Die Baronin hatte sich über die Verlegenheit, welche diese neue Naivetät Mimi’s ihr bereitete, zwar schnell mit einem Scherze fortgeholfen, nichtsdestoweniger aber wurde der kleinen Unbequemen zu verstehen gegeben, daß sie sich fortan schweigsam zu verhalten habe.

Da saß nun das ungeduldige Kind und scharrte unruhig mit den Füßen – war es doch in die Welt gereist, um viel zu sehen und zu erleben, und saß nun da festgebannt und mußte Gespräche anhören, die es ganz und gar nicht interessirten.

Endlich hielt die kleine Ungeduld es nicht länger aus.

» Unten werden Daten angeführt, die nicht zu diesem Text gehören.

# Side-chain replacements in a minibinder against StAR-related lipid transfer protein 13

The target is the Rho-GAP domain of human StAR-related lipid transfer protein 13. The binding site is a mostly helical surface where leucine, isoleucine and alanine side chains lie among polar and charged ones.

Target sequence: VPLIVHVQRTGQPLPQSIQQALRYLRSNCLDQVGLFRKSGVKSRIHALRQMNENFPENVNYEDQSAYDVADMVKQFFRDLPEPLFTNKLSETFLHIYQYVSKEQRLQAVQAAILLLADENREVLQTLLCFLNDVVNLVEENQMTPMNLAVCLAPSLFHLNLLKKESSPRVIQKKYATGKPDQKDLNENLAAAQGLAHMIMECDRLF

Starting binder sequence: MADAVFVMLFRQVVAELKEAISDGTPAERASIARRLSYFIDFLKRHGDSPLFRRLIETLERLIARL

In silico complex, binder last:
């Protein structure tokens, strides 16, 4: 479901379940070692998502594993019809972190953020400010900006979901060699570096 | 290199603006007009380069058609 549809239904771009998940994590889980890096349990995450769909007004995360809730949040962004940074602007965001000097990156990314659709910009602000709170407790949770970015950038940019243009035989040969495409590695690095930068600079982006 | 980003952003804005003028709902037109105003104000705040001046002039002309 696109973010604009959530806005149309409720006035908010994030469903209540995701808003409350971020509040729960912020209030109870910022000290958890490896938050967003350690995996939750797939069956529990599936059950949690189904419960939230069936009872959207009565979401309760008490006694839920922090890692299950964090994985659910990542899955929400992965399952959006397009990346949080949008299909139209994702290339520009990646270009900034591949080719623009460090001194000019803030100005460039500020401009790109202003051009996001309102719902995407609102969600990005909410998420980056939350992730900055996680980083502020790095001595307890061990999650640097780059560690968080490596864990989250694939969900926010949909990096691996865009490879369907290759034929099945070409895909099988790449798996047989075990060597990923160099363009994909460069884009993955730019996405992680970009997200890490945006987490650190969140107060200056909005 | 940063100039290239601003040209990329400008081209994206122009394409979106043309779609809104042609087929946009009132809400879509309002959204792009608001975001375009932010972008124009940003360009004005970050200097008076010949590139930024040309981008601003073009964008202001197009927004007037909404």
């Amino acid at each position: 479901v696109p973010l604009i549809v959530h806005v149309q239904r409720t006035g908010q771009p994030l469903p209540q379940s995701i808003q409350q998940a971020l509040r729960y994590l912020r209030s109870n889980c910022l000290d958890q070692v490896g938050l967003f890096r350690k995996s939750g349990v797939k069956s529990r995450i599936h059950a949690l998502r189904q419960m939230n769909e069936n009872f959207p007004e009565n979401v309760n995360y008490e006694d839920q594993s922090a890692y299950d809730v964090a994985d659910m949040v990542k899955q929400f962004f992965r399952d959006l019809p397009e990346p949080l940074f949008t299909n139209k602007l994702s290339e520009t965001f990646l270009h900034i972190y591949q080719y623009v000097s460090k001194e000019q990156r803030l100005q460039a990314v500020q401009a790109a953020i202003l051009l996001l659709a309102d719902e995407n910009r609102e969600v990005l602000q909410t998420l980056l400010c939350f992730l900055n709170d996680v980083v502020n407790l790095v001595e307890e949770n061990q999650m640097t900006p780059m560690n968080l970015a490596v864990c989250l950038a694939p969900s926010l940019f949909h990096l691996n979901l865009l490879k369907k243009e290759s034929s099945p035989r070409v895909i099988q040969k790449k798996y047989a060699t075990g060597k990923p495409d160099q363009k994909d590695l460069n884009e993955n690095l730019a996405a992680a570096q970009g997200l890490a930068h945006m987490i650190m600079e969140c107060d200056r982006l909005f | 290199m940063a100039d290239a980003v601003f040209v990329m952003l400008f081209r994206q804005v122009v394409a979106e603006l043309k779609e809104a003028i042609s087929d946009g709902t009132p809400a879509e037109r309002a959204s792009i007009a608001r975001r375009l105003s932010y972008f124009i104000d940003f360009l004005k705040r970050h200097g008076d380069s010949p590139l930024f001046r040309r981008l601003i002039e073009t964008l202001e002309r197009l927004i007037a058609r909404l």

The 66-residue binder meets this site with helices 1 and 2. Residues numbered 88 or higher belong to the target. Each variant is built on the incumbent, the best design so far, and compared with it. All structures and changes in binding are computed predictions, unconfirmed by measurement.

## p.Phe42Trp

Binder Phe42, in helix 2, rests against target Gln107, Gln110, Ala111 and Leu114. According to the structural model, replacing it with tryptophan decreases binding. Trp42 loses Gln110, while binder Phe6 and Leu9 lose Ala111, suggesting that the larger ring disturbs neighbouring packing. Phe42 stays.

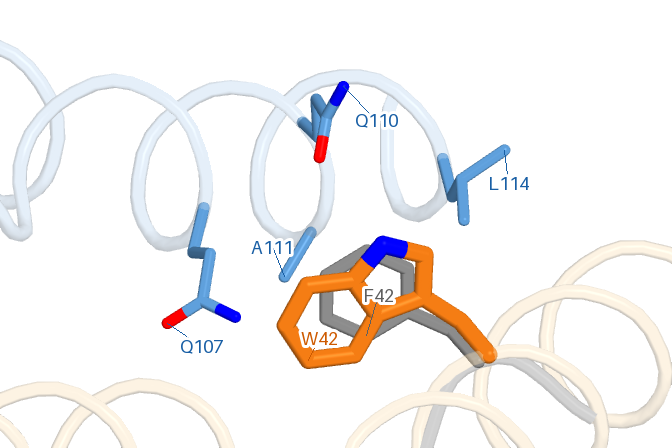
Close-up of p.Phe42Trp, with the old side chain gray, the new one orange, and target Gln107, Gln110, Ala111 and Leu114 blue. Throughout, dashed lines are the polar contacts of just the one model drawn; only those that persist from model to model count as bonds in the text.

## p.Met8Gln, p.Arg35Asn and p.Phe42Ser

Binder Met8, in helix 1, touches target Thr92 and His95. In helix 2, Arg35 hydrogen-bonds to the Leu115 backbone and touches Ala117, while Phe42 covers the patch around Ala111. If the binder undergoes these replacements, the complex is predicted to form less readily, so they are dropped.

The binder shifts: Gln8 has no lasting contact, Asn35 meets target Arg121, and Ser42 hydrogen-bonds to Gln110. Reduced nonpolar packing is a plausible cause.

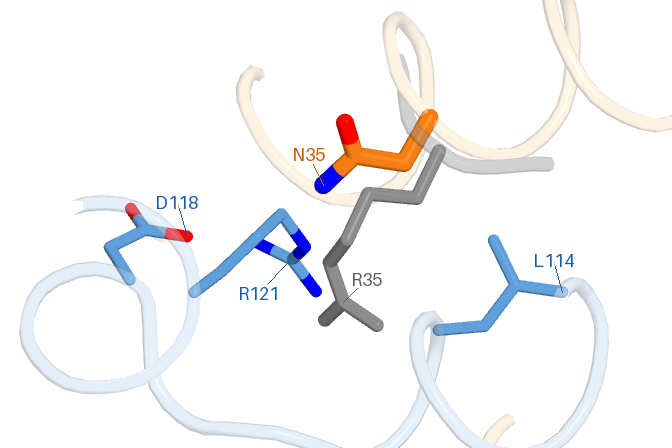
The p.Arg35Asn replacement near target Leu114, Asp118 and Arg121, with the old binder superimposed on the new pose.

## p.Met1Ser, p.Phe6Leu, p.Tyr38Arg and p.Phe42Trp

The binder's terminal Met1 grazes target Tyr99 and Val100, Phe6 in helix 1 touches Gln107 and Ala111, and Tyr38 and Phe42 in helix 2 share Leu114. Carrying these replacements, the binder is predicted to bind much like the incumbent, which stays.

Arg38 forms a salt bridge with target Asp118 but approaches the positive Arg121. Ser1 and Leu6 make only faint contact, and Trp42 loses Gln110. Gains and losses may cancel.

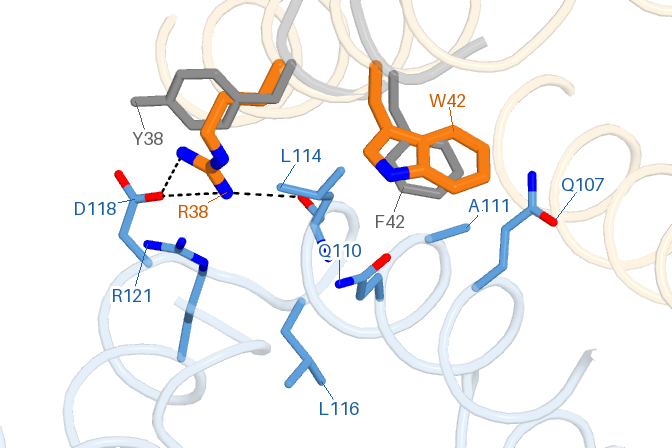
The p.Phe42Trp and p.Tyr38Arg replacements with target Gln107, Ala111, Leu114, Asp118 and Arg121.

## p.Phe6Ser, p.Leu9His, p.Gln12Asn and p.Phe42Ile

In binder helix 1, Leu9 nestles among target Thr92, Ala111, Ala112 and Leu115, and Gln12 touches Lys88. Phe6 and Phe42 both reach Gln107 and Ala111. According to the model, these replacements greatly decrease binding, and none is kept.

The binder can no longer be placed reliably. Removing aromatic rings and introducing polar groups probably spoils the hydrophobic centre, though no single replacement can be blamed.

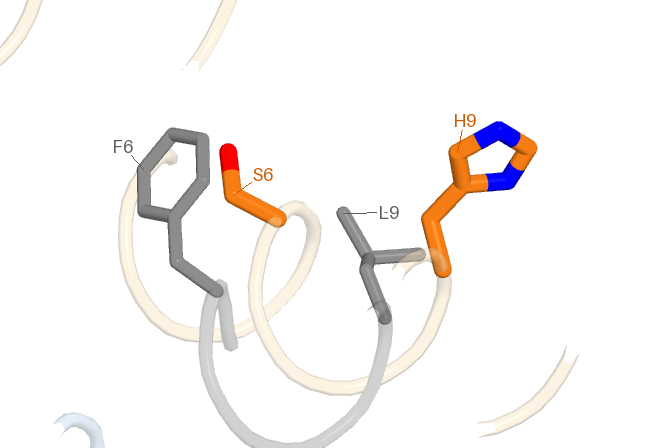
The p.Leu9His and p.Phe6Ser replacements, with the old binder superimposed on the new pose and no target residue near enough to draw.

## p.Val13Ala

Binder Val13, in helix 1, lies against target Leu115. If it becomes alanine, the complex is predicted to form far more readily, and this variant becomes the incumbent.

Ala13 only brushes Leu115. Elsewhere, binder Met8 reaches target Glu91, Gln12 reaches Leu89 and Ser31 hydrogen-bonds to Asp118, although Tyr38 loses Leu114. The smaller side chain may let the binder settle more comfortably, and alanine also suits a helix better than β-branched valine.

„Tante,“ rief sie, „dort sehe ich schöne Sternblumen – darf ich sie pflücken?“

„Aber so allein –“

„Wir sind ja auf dem Lande,“ bat Elfriede, welche die kleine Vorlaute los sein wollte.

„Und Mimi ist ja ein Kind,“ betonte Bertha.

„Nun, so geh!“ gewährte die Baronin, „aber entferne Dich nicht zu weit von uns!“

„Das wäre ein Kunststück, gnädigste Tante,“ entgegnete der junge Mann lächelnd, „das kleine Eiland ist in einer Viertelstunde ganz umschritten.“

Wie der Wind war Mimi auf und davon; Entdeckungsreisen wollte sie machen. Nun, und wer nur einmal die kleine, eigenartige Insel besucht hat, der weiß, daß sie ein kleines Zauberreich ist, wo sich auf Schritt und Tritt ein anziehendes Bild, in jedem Winkelchen Neues und Originelles findet.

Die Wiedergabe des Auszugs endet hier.